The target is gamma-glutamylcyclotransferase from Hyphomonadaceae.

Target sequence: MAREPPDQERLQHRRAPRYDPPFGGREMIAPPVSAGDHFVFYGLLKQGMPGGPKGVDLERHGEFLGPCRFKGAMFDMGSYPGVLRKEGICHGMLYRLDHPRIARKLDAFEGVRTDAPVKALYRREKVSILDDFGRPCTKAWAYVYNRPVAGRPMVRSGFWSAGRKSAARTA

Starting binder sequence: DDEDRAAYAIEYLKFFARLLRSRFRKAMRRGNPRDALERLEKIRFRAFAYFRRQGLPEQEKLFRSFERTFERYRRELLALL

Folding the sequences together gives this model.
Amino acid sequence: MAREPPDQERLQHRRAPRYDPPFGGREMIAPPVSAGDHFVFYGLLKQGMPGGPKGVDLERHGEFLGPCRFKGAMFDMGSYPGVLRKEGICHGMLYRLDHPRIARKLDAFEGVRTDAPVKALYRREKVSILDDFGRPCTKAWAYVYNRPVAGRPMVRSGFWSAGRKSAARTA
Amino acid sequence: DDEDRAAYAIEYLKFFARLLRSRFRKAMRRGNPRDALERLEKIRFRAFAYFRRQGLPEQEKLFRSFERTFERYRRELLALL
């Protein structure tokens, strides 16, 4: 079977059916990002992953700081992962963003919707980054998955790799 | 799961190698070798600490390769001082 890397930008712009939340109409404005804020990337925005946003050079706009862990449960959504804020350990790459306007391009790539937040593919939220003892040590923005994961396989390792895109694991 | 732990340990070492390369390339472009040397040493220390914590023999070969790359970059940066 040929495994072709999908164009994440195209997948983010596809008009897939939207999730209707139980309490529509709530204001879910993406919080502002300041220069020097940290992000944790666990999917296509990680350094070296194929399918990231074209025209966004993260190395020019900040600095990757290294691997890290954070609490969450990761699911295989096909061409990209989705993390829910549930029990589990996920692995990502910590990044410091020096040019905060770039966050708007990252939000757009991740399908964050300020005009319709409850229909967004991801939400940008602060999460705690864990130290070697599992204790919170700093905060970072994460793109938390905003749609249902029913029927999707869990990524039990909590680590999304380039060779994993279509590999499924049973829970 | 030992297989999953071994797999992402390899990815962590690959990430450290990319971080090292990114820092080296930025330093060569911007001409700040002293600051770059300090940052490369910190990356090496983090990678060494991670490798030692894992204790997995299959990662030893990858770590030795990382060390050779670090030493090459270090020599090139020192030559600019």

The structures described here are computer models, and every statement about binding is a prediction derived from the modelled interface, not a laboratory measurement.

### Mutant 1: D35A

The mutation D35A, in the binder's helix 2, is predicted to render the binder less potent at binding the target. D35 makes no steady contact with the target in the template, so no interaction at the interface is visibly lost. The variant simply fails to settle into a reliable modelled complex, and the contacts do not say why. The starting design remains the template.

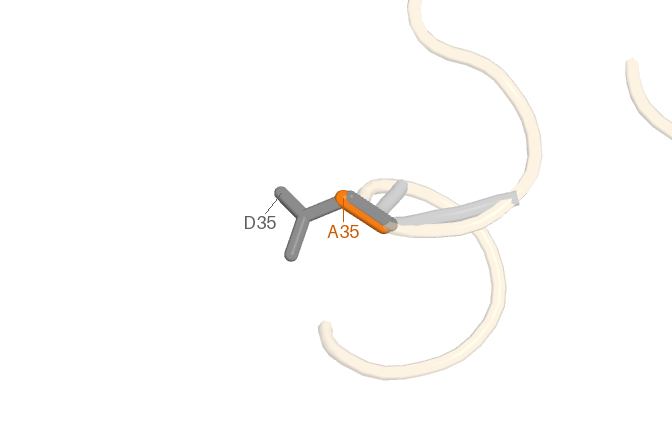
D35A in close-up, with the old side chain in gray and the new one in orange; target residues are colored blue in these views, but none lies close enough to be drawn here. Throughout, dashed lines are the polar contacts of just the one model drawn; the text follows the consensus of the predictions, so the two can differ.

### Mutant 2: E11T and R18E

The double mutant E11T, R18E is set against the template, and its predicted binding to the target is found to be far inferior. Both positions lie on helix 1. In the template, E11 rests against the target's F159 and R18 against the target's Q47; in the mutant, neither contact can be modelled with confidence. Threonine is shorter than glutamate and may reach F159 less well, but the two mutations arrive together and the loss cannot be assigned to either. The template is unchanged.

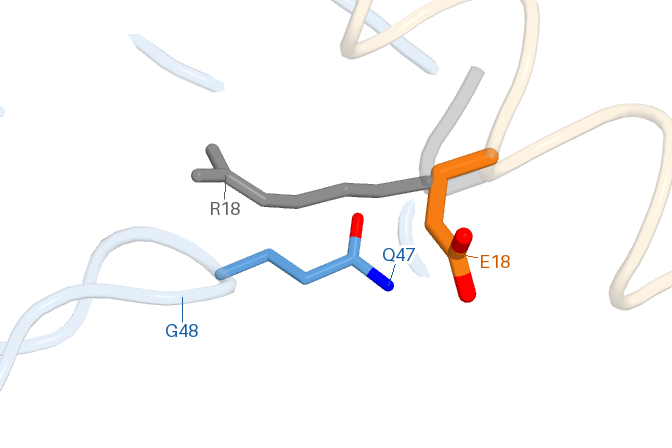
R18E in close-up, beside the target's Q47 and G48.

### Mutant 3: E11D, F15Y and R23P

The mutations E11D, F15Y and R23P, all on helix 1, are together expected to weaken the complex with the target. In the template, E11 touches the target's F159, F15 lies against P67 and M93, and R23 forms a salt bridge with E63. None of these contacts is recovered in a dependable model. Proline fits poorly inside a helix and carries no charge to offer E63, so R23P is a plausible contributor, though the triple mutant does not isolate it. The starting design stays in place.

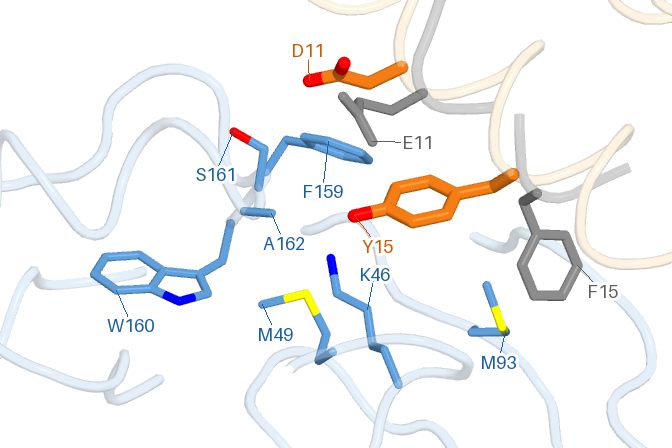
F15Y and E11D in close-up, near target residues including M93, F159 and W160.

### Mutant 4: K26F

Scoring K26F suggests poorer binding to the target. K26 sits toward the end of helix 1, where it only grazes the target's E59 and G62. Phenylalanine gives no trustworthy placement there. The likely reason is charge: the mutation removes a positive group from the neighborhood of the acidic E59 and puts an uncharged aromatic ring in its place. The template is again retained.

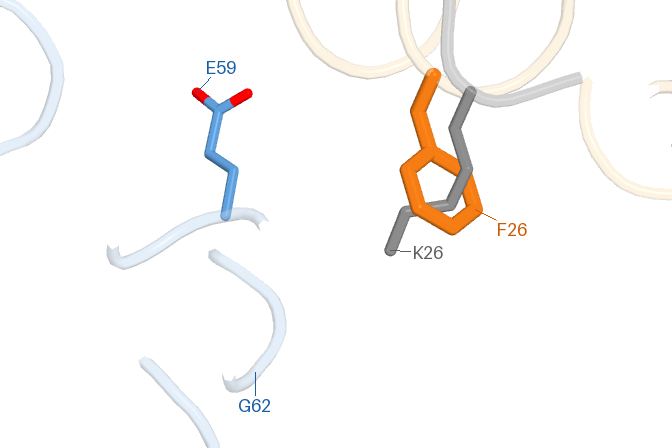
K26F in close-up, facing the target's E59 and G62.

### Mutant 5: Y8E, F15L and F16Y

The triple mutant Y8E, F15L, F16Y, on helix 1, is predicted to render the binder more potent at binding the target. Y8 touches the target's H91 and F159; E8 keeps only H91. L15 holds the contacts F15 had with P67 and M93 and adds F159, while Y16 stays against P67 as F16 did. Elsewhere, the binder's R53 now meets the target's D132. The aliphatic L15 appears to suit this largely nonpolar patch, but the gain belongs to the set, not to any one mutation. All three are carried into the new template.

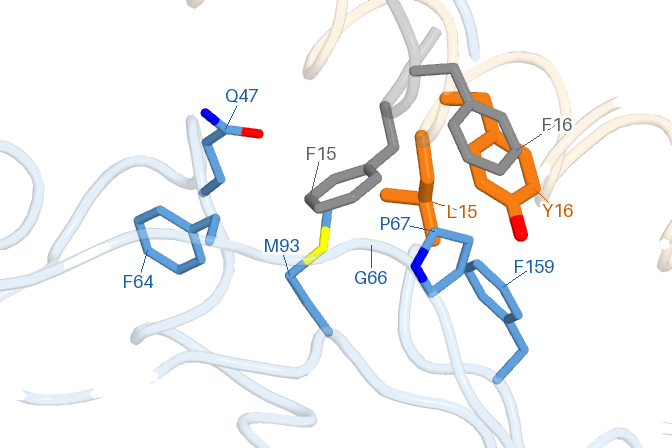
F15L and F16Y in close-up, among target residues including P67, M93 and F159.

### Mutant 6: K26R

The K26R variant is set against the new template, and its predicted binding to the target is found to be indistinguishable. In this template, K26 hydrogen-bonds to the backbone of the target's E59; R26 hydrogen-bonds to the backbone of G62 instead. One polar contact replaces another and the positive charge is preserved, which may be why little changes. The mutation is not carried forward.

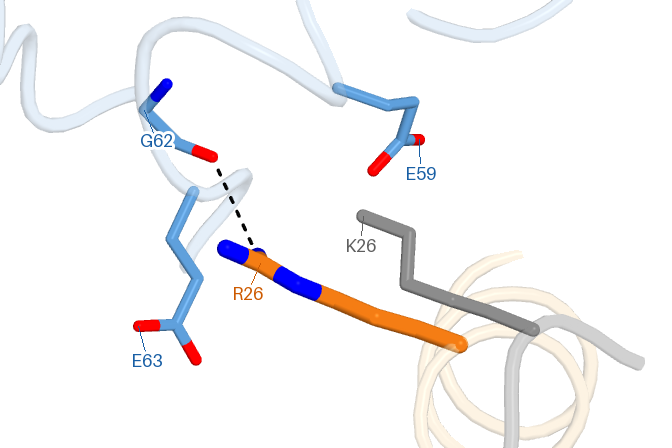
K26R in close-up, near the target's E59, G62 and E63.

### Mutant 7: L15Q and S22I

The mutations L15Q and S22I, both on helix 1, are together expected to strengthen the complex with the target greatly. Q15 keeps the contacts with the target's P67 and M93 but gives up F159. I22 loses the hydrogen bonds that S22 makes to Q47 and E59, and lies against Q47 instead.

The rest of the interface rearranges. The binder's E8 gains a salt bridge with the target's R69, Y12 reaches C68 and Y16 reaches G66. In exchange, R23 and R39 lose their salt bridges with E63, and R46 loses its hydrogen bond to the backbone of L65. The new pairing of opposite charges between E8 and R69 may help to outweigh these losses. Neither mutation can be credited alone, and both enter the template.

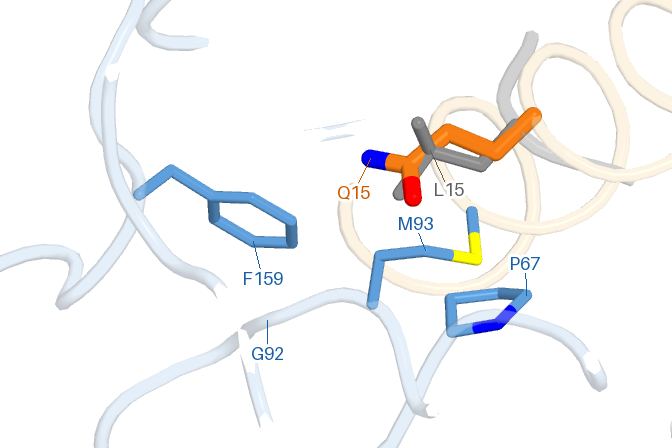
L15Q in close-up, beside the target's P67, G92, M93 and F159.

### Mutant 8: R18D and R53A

------------------------------

§ **WHAT NEEDS TO BE DONE**
Word for word, retype the lines from the one that contains "The mutations L15Q" through the final line of the data, both ends included, excluding pictures.

§ **ANSWER SECTION**
The mutations L15Q and S22I, both on helix 1, are together expected to strengthen the complex with the target greatly. Q15 keeps the contacts with the target's P67 and M93 but gives up F159. I22 loses the hydrogen bonds that S22 makes to Q47 and E59, and lies against Q47 instead.

The rest of the interface rearranges. The binder's E8 gains a salt bridge with the target's R69, Y12 reaches C68 and Y16 reaches G66. In exchange, R23 and R39 lose their salt bridges with E63, and R46 loses its hydrogen bond to the backbone of L65. The new pairing of opposite charges between E8 and R69 may help to outweigh these losses. Neither mutation can be credited alone, and both enter the template.

L15Q in close-up, beside the target's P67, G92, M93 and F159.

### Mutant 8: R18D and R53A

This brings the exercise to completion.